Metric Functions

A metric function is a function that takes a scale as input and returns a calculated value. As mentioned in Basic Concepts, it returns a Python dict with the metric name as the key, and the metric value as the value.

The currently defined metrics all estimate the consonance or dissonance of a scale.

sum_p_q()

pytuning.metrics.sum_p_q(scale)

Calculate a metric for a scale

Parameters:scale – The scale.
Returns:A dict with the metric value.

This is an estimate of scale consonance. It is derived from summing the numerators and denominators of the scale degrees.

Smaller values are more consonant.

Note that this metric looks at the degrees of the scale, so it is somewhat tonic-focused. The similar metric sum_p_q_for_all_intervals() is similar, but it sums the numerator and denominator values for all distinct intervals within the scale.

While the metric is numerically defined for ratios expressed as irrational or transcendental numbers, it is really only meaningful for scales with just degrees (ratios expressed as rational numbers).

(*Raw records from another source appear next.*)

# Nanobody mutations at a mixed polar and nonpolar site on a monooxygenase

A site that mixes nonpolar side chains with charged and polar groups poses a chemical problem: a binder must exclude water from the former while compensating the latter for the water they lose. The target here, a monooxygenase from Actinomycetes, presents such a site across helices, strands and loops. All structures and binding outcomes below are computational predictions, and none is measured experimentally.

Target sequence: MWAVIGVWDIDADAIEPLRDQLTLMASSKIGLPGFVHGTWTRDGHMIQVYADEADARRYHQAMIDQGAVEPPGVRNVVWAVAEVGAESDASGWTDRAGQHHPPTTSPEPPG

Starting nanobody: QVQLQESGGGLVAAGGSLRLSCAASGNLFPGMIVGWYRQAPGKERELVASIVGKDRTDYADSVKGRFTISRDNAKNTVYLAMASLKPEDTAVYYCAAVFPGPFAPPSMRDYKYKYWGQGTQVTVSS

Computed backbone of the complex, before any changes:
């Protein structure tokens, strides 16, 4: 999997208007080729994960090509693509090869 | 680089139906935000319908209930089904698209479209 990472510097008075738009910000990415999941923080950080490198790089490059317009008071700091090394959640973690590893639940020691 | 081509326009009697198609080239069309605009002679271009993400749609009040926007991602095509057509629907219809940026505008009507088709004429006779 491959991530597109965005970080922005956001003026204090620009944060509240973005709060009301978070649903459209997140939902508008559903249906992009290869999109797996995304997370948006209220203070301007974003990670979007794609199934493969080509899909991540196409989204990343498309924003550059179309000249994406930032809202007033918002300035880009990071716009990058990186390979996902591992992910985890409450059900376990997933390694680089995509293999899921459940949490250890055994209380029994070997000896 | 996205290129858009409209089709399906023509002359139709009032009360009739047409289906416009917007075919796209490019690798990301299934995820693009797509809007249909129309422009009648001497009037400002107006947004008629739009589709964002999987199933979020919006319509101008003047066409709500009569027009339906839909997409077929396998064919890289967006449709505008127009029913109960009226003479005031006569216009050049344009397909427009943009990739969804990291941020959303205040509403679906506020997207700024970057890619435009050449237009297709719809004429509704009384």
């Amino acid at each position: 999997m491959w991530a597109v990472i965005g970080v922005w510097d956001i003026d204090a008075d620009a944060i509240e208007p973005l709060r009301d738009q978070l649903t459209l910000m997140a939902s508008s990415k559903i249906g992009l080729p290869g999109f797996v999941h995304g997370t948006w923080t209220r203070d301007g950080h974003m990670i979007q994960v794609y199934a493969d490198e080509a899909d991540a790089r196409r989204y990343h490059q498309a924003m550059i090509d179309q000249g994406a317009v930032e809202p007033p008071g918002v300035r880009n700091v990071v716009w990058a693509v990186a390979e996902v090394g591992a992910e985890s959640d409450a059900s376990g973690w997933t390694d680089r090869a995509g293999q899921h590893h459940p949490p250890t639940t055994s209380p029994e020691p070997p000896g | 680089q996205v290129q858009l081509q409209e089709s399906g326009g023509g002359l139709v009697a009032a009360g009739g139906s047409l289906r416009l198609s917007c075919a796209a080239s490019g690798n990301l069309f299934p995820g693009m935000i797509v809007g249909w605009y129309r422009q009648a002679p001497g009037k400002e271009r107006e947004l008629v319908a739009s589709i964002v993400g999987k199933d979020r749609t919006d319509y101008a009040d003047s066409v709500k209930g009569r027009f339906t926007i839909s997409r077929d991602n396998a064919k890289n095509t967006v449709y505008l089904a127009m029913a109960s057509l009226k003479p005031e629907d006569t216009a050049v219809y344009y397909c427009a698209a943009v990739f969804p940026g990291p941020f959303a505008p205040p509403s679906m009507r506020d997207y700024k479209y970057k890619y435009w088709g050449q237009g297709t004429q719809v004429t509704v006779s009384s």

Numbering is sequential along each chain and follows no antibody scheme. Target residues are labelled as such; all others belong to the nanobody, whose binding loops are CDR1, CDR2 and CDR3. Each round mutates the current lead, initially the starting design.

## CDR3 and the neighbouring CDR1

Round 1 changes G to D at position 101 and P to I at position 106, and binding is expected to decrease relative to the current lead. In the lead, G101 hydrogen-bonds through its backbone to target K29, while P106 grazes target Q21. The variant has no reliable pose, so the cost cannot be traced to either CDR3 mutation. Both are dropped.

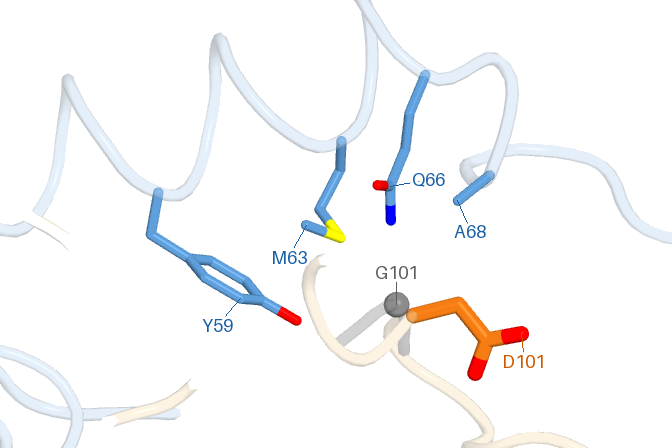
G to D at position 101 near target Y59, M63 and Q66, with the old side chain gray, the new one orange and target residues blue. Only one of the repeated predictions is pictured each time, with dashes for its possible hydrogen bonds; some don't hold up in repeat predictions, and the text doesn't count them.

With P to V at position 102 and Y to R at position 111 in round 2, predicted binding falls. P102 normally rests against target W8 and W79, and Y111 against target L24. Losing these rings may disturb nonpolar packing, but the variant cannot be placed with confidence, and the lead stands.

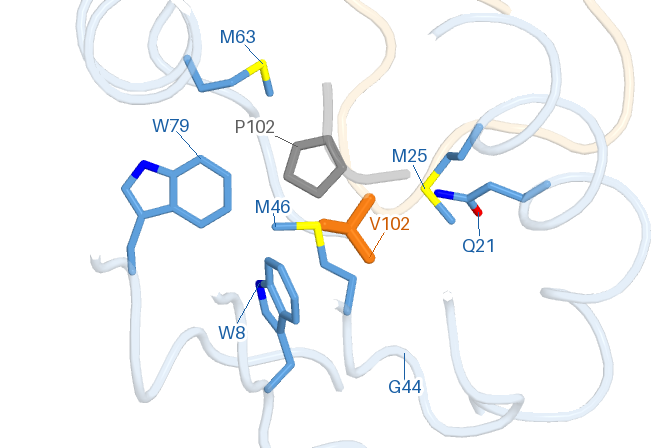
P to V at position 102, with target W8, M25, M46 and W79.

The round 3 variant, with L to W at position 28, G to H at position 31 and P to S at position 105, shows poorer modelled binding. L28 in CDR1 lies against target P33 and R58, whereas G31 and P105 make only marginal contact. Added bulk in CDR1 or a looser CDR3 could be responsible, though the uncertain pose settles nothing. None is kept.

sum_p_q(create_pythagorean_scale())

yields:

{'sum_p_q': 3138}

sum_distinct_intervals()

pytuning.metrics.sum_distinct_intervals(scale)

Calculate a metric for a scale

Parameters:scale – The scale.
Returns:A dict with the metric value.

This metric is an estimate of scale consonance. Numerically it is the number of distinct intervals within the scale (including all ratios and their inversions).

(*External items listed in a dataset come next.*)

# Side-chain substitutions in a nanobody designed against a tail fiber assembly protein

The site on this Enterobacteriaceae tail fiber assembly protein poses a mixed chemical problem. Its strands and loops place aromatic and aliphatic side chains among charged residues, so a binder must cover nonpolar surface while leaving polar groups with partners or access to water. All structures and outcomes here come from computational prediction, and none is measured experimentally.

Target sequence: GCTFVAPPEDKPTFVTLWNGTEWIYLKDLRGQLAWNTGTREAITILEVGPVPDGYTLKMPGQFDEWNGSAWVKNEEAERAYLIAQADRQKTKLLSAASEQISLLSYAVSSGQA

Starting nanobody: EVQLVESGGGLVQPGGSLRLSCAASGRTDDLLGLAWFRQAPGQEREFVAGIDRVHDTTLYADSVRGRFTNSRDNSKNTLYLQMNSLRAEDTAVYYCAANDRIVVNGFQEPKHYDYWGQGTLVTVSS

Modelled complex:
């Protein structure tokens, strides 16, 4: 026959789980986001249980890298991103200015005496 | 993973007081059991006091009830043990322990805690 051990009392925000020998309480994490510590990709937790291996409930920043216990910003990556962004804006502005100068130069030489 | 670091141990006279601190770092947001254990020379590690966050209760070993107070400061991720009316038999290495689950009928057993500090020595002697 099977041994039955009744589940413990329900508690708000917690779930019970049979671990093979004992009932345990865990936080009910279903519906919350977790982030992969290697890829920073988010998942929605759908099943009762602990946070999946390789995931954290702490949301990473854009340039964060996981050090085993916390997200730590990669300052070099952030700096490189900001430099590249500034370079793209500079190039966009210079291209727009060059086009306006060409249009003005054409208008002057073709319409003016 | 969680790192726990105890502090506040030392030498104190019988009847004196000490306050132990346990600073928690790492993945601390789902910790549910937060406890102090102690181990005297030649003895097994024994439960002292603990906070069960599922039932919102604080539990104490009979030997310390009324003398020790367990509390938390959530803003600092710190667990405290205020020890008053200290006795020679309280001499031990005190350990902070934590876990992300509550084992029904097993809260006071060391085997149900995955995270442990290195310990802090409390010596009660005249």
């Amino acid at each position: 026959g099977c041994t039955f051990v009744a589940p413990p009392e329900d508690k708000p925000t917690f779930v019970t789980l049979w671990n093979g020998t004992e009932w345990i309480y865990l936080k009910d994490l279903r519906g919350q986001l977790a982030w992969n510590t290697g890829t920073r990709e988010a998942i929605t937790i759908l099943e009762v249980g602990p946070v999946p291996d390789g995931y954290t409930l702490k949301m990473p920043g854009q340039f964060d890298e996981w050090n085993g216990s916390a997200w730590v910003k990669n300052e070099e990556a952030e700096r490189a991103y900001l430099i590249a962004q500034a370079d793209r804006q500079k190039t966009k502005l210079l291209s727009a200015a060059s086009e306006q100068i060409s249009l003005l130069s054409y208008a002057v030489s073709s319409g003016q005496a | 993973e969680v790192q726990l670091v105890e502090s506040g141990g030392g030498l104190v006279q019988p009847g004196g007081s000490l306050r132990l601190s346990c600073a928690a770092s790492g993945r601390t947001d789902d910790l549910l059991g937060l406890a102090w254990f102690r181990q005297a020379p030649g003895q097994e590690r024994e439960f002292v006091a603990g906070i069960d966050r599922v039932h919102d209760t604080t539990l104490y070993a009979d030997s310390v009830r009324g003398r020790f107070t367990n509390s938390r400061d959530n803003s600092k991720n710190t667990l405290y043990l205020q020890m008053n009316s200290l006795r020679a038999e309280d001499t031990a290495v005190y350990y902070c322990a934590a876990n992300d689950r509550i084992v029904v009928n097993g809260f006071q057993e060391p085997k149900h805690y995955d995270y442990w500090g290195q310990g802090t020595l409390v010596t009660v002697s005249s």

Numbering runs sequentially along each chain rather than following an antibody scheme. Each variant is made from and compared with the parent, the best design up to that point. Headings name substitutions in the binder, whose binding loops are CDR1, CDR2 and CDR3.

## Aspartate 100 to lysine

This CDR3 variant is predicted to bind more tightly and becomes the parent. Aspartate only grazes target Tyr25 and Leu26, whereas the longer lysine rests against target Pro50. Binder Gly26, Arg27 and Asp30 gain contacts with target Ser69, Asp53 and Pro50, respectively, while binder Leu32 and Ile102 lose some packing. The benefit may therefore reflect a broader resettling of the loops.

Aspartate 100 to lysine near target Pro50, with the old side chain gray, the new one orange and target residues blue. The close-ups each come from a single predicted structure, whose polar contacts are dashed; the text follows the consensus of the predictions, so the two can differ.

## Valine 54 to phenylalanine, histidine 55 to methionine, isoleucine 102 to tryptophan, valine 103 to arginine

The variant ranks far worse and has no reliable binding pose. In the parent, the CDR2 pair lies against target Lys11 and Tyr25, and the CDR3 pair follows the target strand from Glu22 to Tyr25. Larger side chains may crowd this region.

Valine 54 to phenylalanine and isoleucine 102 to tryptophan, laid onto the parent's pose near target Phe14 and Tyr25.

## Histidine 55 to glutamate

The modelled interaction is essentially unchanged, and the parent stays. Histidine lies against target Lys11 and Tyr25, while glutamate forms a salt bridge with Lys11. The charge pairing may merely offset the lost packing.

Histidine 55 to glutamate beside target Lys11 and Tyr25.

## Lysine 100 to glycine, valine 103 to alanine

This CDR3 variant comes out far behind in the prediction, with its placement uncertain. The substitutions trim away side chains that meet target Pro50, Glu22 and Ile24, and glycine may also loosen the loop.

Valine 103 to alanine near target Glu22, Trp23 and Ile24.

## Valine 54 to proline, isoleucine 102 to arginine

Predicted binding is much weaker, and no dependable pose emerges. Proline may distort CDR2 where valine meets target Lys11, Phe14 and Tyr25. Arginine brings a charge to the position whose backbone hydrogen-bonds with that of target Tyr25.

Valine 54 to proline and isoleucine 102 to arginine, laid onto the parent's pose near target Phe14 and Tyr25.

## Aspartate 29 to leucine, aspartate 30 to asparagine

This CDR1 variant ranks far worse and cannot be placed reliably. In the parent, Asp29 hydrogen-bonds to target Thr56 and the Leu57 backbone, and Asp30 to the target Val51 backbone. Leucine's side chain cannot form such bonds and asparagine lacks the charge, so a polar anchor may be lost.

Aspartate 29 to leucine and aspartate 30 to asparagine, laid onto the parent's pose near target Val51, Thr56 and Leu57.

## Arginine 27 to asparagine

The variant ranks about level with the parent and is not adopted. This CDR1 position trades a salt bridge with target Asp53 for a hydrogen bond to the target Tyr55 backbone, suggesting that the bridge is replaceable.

Smaller values are more consonant.

sum_distinct_intervals(create_pythagorean_scale())

yields:

{'sum_distinct_intervals': 22}

metric_3()

pytuning.metrics.metric_3(scale)

Calculate a metric for a scale

Parameters:scale – The scale.
Returns:A dict with the metric value.

Metric 3 is an estimate of scale consonance. Given a ratio p/q, it is a heuristic given by the following:

\begin{align}
m_3 &= \sum{\frac{1}{\frac{p-q}{q}}}
&= \sum{\frac{q}{p-q}}
\end{align}

Smaller values are more consonant.

The summation takes place over all of the intervals in the scale. It does not form a set of distinct intervals.

sum_p_q_for_all_intervals()

pytuning.metrics.sum_p_q_for_all_intervals(scale)

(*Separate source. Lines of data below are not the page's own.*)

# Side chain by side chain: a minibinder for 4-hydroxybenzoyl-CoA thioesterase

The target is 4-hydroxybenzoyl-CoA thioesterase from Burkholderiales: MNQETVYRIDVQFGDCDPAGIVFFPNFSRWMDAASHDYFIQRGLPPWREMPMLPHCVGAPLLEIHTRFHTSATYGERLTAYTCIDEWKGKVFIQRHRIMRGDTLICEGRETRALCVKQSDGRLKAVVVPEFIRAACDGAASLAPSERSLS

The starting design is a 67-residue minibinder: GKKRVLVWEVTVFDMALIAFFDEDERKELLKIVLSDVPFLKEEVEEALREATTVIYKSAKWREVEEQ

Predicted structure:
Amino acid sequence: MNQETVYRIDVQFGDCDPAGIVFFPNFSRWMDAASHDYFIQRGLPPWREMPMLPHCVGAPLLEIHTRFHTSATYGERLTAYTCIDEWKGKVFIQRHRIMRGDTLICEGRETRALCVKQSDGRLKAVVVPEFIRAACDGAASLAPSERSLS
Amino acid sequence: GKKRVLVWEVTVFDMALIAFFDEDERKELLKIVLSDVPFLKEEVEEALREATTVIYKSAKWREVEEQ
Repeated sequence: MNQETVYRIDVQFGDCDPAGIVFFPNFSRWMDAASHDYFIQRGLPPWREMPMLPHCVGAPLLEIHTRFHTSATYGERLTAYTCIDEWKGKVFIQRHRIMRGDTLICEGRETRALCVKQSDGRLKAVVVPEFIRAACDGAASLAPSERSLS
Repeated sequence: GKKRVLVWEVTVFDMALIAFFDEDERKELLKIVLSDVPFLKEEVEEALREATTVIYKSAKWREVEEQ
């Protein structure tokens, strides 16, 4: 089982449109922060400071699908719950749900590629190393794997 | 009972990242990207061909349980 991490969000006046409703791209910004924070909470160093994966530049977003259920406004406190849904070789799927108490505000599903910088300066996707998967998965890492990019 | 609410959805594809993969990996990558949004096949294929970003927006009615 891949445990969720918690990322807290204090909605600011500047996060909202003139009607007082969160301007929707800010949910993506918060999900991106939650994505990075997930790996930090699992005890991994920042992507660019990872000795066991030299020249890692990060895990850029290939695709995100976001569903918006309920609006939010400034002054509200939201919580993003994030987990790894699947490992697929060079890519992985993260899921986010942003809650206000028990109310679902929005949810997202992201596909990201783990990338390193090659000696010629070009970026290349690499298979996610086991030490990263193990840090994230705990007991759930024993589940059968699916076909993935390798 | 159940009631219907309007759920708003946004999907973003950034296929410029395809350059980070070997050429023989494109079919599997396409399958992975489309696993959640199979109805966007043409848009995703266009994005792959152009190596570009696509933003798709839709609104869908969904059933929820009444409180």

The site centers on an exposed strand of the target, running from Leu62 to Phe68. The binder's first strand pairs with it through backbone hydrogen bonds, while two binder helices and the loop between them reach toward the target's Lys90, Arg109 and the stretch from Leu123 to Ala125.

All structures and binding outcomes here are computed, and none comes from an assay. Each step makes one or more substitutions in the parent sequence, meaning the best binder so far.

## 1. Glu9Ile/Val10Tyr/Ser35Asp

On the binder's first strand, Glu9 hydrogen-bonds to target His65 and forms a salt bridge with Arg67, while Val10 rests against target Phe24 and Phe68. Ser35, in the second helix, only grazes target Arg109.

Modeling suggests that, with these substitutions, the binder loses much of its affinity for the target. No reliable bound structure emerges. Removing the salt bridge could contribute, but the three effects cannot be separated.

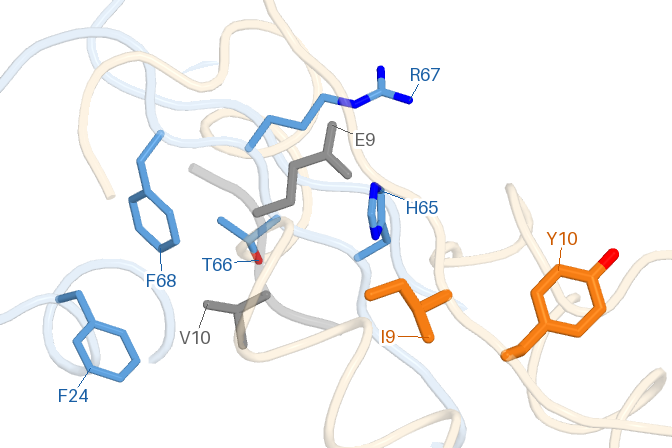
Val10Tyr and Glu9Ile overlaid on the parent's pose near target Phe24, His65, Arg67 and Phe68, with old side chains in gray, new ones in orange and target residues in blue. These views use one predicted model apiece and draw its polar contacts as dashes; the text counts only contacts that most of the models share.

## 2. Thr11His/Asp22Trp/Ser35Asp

Calculate a metric for a scale

Parameters:scale – The scale (i.e., a list of sympy.Rational values)
Returns:The metric.

This metric is an estimate of scale consonance. It is formed by examining all unique intervals in the scale, and creating a numeric value based upon the summation of the numerators and denominators for all those intervals.

While the metric is numerically defined for ratios expressed as irrational or transcendental numbers, it is really only meaningful for scales with just degrees (ratios expressed as rational numbers).

Smaller values are more consonant.

sum_q_for_all_intervals()

pytuning.metrics.sum_q_for_all_intervals(scale)

Calculate a metric for a scale.

Parameters:scale – The scale (i.e., a list of Rational s)
Returns:The metric.

Metric 5 is an estimate of scale consonance. It is summation of the denominators of the normalized distinct ratios of the scale.

Smaller values are more consonant.

All Metrics

There is also a function that calculates all defined metrics for a scale.

pytuning.metrics.all_metrics(scale)

Calculate all metrics for the scale

Parameters:scale – The scale (i.e., a list of Rational s)
Returns:A dict containing all metrics.

As an example:

pythag = create_pythagorean_scale()
metrics = all_metrics(pythag)

will (currently) produce:

{
 'metric_3': 49.9049074891784,
 'sum_distinct_intervals': 22,
 'sum_p_q': 3138,
 'sum_p_q_for_all_intervals': 1092732,
 'sum_q_for_all_intervals': 452817
}

If new metrics are coded they should be added to the __all__ data member for inclusion here.